-- Data to process follows --

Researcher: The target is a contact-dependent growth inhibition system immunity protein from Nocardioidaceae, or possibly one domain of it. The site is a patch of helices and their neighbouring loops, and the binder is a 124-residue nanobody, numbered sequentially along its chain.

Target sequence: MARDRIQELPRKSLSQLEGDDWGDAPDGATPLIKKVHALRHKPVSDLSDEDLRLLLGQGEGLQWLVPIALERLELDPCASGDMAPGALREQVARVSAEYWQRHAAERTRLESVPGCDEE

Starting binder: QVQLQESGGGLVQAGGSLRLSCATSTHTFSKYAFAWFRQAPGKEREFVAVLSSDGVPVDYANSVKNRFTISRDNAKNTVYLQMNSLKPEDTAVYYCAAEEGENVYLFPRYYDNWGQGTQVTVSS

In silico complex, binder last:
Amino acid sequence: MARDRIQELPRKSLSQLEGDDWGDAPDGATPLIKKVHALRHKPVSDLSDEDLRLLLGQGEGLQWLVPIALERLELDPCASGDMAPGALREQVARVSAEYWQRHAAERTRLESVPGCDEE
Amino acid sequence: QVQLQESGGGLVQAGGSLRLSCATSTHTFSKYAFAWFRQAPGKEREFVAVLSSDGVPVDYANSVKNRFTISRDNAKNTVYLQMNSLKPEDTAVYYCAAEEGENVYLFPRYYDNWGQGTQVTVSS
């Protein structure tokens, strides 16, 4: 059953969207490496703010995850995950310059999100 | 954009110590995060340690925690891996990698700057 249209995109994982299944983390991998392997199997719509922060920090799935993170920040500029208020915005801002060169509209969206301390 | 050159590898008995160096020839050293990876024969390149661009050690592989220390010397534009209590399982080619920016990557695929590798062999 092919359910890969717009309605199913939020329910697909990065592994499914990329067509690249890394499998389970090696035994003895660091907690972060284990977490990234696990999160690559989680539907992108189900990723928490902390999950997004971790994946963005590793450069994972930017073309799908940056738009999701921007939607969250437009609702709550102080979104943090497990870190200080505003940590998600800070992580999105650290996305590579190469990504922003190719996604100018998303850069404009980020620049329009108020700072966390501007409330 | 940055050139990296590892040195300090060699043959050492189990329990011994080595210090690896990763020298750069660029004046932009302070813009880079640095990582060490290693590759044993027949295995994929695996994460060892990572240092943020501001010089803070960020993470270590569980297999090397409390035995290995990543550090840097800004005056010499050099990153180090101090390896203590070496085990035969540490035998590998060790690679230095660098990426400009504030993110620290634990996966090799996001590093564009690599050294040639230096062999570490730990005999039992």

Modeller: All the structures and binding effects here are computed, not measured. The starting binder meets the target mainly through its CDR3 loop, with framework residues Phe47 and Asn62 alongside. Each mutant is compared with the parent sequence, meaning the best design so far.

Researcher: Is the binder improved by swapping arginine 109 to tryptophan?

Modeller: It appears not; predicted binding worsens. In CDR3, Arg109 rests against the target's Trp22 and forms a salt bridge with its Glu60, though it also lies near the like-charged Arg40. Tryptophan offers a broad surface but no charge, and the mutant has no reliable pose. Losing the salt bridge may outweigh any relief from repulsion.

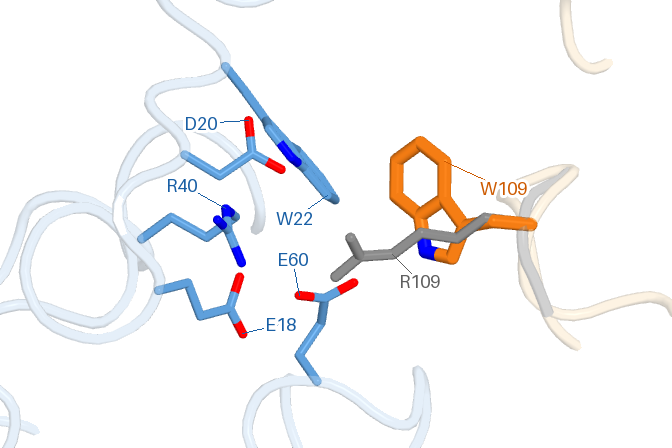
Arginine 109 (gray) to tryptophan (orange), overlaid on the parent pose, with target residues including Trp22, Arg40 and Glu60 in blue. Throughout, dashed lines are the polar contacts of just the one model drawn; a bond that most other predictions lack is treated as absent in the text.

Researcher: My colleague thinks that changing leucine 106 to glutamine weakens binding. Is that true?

-- Data to process concluded --

**What needs to be done:**
Every entry above is to be transcribed exactly, with all pictures left out.

**Answer below:**
Researcher: The target is a contact-dependent growth inhibition system immunity protein from Nocardioidaceae, or possibly one domain of it. The site is a patch of helices and their neighbouring loops, and the binder is a 124-residue nanobody, numbered sequentially along its chain.

Target sequence: MARDRIQELPRKSLSQLEGDDWGDAPDGATPLIKKVHALRHKPVSDLSDEDLRLLLGQGEGLQWLVPIALERLELDPCASGDMAPGALREQVARVSAEYWQRHAAERTRLESVPGCDEE

Starting binder: QVQLQESGGGLVQAGGSLRLSCATSTHTFSKYAFAWFRQAPGKEREFVAVLSSDGVPVDYANSVKNRFTISRDNAKNTVYLQMNSLKPEDTAVYYCAAEEGENVYLFPRYYDNWGQGTQVTVSS

In silico complex, binder last:
Amino acid sequence: MARDRIQELPRKSLSQLEGDDWGDAPDGATPLIKKVHALRHKPVSDLSDEDLRLLLGQGEGLQWLVPIALERLELDPCASGDMAPGALREQVARVSAEYWQRHAAERTRLESVPGCDEE
Amino acid sequence: QVQLQESGGGLVQAGGSLRLSCATSTHTFSKYAFAWFRQAPGKEREFVAVLSSDGVPVDYANSVKNRFTISRDNAKNTVYLQMNSLKPEDTAVYYCAAEEGENVYLFPRYYDNWGQGTQVTVSS
């Protein structure tokens, strides 16, 4: 059953969207490496703010995850995950310059999100 | 954009110590995060340690925690891996990698700057 249209995109994982299944983390991998392997199997719509922060920090799935993170920040500029208020915005801002060169509209969206301390 | 050159590898008995160096020839050293990876024969390149661009050690592989220390010397534009209590399982080619920016990557695929590798062999 092919359910890969717009309605199913939020329910697909990065592994499914990329067509690249890394499998389970090696035994003895660091907690972060284990977490990234696990999160690559989680539907992108189900990723928490902390999950997004971790994946963005590793450069994972930017073309799908940056738009999701921007939607969250437009609702709550102080979104943090497990870190200080505003940590998600800070992580999105650290996305590579190469990504922003190719996604100018998303850069404009980020620049329009108020700072966390501007409330 | 940055050139990296590892040195300090060699043959050492189990329990011994080595210090690896990763020298750069660029004046932009302070813009880079640095990582060490290693590759044993027949295995994929695996994460060892990572240092943020501001010089803070960020993470270590569980297999090397409390035995290995990543550090840097800004005056010499050099990153180090101090390896203590070496085990035969540490035998590998060790690679230095660098990426400009504030993110620290634990996966090799996001590093564009690599050294040639230096062999570490730990005999039992």

Modeller: All the structures and binding effects here are computed, not measured. The starting binder meets the target mainly through its CDR3 loop, with framework residues Phe47 and Asn62 alongside. Each mutant is compared with the parent sequence, meaning the best design so far.

Researcher: Is the binder improved by swapping arginine 109 to tryptophan?

Modeller: It appears not; predicted binding worsens. In CDR3, Arg109 rests against the target's Trp22 and forms a salt bridge with its Glu60, though it also lies near the like-charged Arg40. Tryptophan offers a broad surface but no charge, and the mutant has no reliable pose. Losing the salt bridge may outweigh any relief from repulsion.

Arginine 109 (gray) to tryptophan (orange), overlaid on the parent pose, with target residues including Trp22, Arg40 and Glu60 in blue. Throughout, dashed lines are the polar contacts of just the one model drawn; a bond that most other predictions lack is treated as absent in the text.

Researcher: My colleague thinks that changing leucine 106 to glutamine weakens binding. Is that true?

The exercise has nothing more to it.